Building an Adversarial Malware Dataset by Family and Type: Generation, Evasion, and Poisoning Evaluation
Provides a benchmark dataset and demonstrates severe vulnerability of malware classifiers to adversarial and poisoning attacks, benefiting security researchers.
The authors created a dataset of adversarial malware samples from real-world binaries, achieving 98.35% and 92.20% evasion rates against the EMBER classifier for family- and type-labelled sets, and showed that poisoning 0.5% of training data increases evasion from 26.1% to 92.8%.

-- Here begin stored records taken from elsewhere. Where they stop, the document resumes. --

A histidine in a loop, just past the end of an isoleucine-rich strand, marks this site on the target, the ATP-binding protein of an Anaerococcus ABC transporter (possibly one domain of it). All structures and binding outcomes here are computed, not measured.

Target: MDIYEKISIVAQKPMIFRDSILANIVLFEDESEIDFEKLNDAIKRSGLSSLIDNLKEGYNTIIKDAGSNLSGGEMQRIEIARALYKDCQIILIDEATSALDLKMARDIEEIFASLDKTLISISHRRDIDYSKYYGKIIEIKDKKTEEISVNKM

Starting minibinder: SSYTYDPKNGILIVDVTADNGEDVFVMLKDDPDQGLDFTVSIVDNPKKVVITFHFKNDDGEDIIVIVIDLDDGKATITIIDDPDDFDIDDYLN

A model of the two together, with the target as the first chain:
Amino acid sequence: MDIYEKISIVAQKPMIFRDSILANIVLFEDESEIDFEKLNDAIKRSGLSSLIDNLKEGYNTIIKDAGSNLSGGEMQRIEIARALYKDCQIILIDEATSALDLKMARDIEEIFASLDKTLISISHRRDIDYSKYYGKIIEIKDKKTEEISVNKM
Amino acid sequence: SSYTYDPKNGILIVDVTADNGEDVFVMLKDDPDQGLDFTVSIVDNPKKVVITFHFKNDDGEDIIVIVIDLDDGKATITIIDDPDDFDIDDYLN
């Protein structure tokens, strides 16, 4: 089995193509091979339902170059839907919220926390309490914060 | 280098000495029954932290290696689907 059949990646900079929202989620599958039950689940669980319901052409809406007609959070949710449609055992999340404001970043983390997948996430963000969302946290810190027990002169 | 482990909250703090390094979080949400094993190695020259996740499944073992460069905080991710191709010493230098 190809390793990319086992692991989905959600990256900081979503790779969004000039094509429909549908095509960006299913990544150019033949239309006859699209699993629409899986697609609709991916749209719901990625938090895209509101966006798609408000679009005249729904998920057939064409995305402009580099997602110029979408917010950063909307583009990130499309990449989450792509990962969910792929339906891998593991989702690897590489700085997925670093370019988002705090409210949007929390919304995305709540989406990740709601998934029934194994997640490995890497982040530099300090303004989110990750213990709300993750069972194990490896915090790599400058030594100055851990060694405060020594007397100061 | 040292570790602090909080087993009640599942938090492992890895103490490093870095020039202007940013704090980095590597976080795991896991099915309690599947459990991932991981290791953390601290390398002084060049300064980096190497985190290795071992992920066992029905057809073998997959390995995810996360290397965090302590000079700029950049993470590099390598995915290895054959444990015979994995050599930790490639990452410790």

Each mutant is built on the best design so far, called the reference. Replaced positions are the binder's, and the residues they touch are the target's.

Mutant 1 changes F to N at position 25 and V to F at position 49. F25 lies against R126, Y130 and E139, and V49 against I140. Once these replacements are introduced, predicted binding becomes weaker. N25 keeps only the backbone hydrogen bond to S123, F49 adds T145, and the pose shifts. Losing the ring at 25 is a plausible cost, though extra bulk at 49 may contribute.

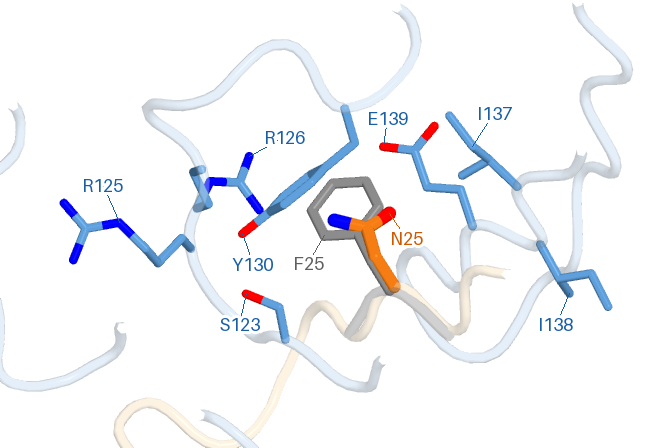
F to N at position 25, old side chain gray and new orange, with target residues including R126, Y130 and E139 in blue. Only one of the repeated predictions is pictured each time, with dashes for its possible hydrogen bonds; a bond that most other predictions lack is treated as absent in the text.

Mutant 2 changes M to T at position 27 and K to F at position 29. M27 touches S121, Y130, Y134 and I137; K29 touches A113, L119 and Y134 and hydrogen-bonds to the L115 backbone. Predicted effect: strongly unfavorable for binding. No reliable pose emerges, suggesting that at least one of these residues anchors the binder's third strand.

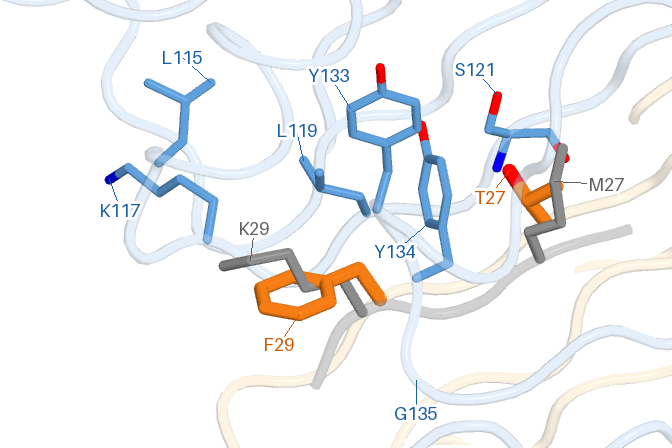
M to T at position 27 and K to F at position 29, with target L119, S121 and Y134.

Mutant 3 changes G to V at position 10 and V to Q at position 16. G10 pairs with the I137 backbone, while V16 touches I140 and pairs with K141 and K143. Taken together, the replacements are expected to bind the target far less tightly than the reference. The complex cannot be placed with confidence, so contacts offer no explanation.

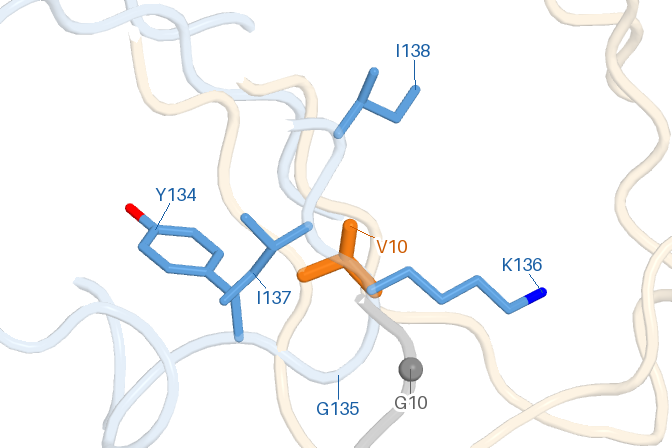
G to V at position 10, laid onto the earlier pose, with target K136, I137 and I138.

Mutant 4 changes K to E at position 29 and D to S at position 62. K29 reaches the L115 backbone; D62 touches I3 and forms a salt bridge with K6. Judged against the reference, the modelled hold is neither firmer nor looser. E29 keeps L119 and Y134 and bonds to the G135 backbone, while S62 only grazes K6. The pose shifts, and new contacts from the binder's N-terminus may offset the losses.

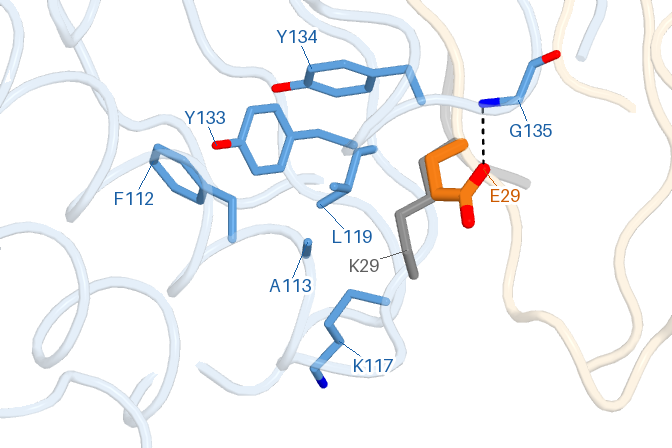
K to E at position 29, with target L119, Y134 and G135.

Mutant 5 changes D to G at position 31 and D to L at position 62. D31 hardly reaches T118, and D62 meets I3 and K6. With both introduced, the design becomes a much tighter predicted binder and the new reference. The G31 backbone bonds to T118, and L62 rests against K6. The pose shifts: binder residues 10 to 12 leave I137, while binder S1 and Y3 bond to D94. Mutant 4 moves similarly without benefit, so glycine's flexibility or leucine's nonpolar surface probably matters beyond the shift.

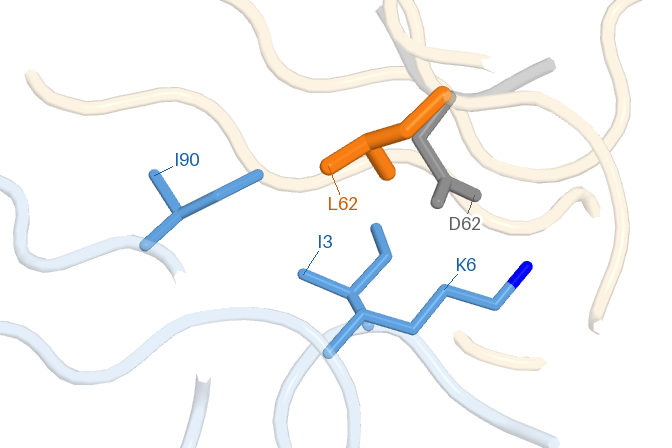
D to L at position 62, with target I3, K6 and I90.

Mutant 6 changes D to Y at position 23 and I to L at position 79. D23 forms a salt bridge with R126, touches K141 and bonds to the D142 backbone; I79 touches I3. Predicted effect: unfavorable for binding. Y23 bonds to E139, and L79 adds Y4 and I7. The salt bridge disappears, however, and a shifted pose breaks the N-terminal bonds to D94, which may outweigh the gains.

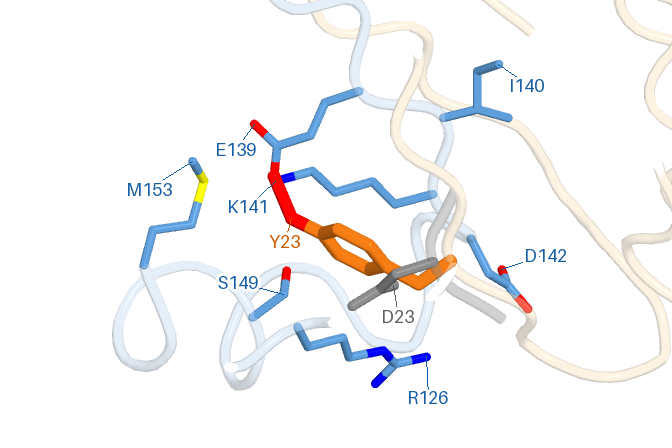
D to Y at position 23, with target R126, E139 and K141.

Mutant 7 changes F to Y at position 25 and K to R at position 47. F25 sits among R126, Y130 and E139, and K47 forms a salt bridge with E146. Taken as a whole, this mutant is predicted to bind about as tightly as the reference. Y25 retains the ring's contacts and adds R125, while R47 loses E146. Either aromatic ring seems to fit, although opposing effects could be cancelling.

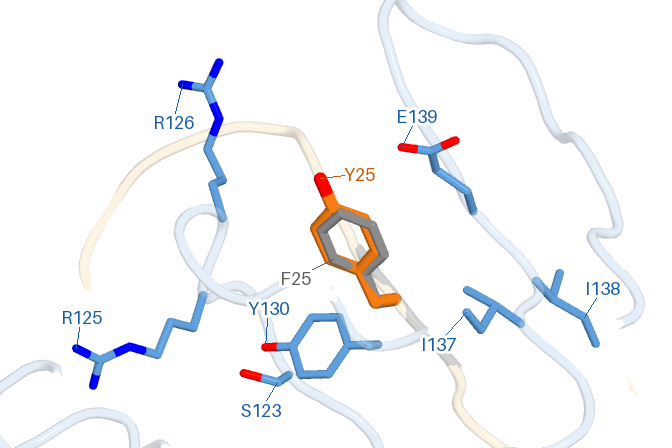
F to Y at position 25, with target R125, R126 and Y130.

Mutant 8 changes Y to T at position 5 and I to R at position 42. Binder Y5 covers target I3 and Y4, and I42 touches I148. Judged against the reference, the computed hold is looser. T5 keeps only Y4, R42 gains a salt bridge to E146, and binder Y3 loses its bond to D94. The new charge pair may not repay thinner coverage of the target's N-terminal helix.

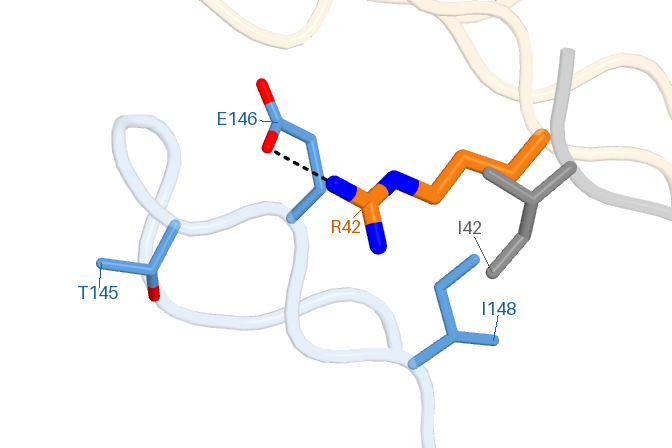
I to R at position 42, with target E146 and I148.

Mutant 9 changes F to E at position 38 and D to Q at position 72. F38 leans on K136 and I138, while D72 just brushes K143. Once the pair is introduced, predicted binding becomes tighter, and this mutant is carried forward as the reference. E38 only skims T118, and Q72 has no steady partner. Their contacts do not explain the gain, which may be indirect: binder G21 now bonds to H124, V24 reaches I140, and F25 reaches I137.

We present a dataset of adversarial malware samples derived from the public RawMal-TF collection of real-world malware binaries. Using a suite of adversarial malware generators, we construct two sets of adversarial PE files: 44,347 family-labelled samples and 33,596 type-labelled samples, achieving evasion rates of 98.35 % and 92.20 % against the EMBER classifier, respectively. Each adversarial binary is accompanied by detailed metadata, including EMBER scores and VirusTotal classifications. We further demonstrate the susceptibility of malware classification pipelines to data poisoning attacks through a series of training experiments. Injecting fully mislabelled adversarial samples representing only 0.5 % of the training data in the family-labelled dataset increases the evasion rate against the re-trained classifier from 26.1 % to 92.8 %. The dataset is publicly released to facilitate future research on adversarial malware, poisoning attacks, and the robustness of machine-learning-based malware detection systems.